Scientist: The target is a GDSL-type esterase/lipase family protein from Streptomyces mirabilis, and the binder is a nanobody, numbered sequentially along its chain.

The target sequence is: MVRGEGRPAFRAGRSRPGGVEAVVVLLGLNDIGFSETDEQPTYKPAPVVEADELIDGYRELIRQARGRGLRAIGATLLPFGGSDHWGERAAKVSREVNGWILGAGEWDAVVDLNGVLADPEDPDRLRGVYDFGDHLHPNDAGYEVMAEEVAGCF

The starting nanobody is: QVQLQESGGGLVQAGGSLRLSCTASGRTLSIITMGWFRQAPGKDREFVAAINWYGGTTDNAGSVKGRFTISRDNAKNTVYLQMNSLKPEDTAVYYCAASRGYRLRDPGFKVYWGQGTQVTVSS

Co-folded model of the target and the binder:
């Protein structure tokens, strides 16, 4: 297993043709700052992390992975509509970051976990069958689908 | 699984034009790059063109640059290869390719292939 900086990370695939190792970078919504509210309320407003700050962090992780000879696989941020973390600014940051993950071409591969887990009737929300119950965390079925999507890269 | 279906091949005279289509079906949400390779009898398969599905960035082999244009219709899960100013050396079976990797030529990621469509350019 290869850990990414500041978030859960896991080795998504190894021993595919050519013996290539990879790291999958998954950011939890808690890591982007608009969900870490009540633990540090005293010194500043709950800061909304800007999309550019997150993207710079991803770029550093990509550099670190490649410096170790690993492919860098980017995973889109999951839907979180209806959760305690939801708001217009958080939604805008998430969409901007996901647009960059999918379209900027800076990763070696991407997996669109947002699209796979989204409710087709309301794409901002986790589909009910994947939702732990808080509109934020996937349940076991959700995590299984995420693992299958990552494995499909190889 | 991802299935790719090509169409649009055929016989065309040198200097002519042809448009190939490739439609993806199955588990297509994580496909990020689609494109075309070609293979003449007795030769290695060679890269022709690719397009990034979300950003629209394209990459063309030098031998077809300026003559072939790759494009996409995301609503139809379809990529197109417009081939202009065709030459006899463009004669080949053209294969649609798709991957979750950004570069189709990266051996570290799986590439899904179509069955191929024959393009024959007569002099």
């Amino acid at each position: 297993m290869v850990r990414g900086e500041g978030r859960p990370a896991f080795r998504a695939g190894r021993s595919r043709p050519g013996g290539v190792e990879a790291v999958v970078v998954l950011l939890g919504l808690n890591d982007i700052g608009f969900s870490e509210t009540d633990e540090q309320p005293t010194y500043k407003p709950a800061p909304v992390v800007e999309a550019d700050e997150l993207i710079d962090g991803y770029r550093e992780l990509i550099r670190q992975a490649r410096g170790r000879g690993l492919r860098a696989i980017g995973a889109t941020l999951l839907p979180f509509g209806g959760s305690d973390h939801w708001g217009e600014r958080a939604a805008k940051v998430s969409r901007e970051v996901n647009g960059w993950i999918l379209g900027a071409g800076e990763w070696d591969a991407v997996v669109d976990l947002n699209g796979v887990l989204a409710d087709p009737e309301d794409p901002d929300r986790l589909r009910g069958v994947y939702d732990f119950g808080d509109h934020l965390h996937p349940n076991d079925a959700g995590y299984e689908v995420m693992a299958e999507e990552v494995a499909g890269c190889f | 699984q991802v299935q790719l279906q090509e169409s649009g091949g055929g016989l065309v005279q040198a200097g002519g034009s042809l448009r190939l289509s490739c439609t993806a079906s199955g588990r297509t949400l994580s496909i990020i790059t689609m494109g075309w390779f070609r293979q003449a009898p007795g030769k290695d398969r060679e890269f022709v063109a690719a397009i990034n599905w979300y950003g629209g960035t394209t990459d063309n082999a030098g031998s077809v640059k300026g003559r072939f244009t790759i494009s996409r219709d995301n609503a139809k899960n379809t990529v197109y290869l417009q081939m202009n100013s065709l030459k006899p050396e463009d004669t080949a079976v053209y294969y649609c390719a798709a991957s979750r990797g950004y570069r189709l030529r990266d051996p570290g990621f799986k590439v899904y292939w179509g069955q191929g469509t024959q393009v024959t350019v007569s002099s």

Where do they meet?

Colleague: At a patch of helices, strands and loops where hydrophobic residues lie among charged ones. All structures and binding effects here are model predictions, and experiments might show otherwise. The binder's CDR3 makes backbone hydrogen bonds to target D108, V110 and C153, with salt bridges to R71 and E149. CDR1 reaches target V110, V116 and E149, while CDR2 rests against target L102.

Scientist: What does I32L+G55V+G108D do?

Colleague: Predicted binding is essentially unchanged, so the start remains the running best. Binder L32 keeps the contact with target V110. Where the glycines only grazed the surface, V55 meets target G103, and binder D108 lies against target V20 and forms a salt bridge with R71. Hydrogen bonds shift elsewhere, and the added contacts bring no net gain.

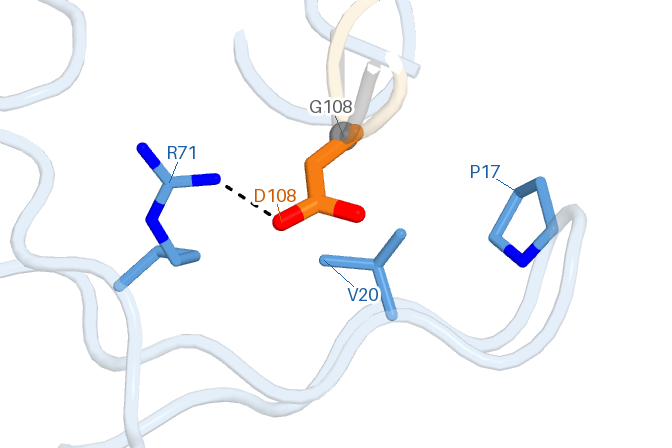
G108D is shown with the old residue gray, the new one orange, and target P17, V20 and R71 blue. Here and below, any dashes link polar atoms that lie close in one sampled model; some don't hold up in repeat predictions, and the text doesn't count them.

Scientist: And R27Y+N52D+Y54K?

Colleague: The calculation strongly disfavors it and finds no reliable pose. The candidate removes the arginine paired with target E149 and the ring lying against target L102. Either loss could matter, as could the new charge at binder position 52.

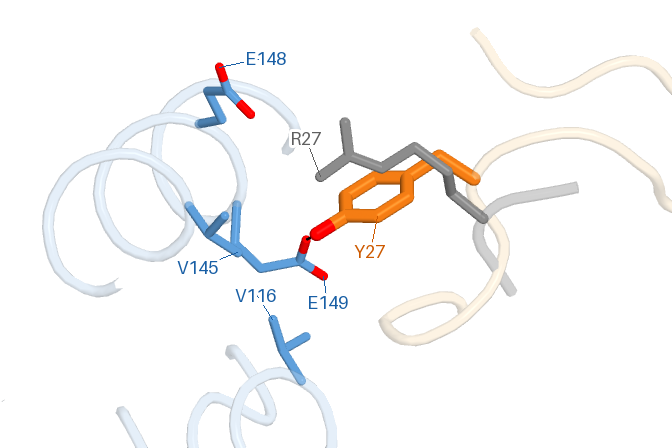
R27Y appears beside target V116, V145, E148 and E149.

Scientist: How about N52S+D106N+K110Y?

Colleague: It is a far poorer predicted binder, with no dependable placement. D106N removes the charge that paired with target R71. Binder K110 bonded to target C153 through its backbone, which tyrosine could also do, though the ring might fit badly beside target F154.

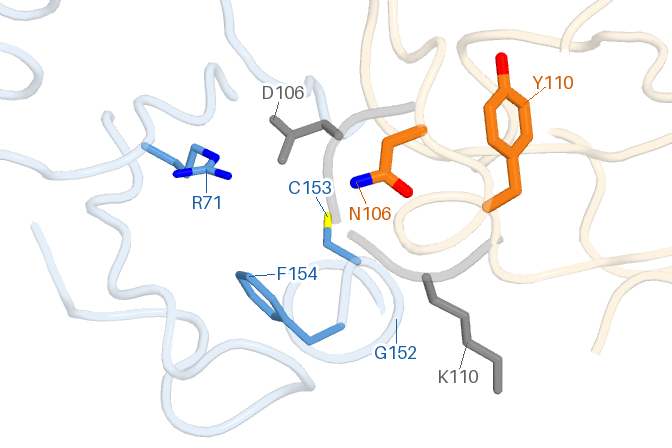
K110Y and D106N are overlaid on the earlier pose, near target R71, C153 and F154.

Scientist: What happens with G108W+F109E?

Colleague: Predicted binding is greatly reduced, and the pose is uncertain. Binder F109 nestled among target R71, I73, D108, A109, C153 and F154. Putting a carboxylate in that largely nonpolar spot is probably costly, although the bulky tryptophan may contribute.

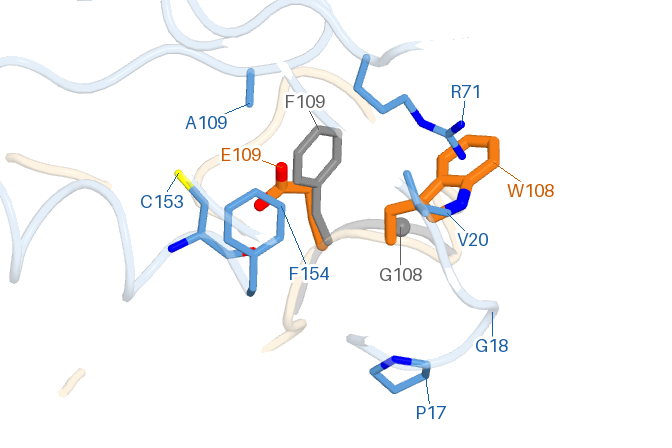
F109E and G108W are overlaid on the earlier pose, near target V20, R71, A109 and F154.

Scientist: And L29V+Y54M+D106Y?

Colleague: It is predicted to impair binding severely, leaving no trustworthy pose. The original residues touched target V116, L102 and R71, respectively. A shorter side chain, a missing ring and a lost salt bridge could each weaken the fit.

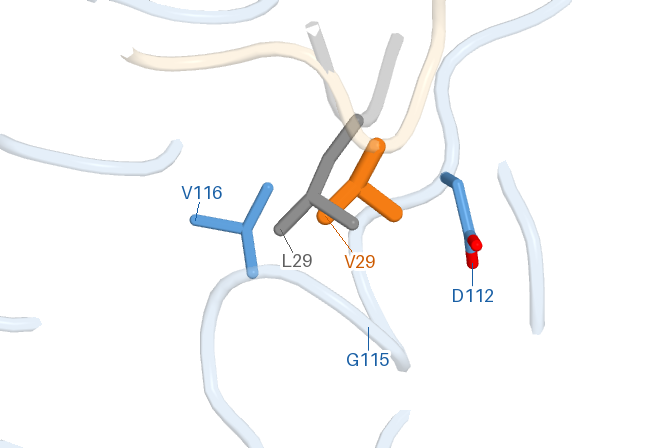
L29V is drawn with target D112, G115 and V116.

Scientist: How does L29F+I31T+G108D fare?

§ Your instructions: Within the listing above, the lines starting at the one containing "Colleague: It is a" and ending at the one containing "Colleague: It is predicted" are to be returned exactly. Omit the pictures.

§ Response to the task:
Colleague: It is a far poorer predicted binder, with no dependable placement. D106N removes the charge that paired with target R71. Binder K110 bonded to target C153 through its backbone, which tyrosine could also do, though the ring might fit badly beside target F154.

K110Y and D106N are overlaid on the earlier pose, near target R71, C153 and F154.

Scientist: What happens with G108W+F109E?

Colleague: Predicted binding is greatly reduced, and the pose is uncertain. Binder F109 nestled among target R71, I73, D108, A109, C153 and F154. Putting a carboxylate in that largely nonpolar spot is probably costly, although the bulky tryptophan may contribute.

F109E and G108W are overlaid on the earlier pose, near target V20, R71, A109 and F154.

Scientist: And L29V+Y54M+D106Y?

Colleague: It is predicted to impair binding severely, leaving no trustworthy pose. The original residues touched target V116, L102 and R71, respectively. A shorter side chain, a missing ring and a lost salt bridge could each weaken the fit.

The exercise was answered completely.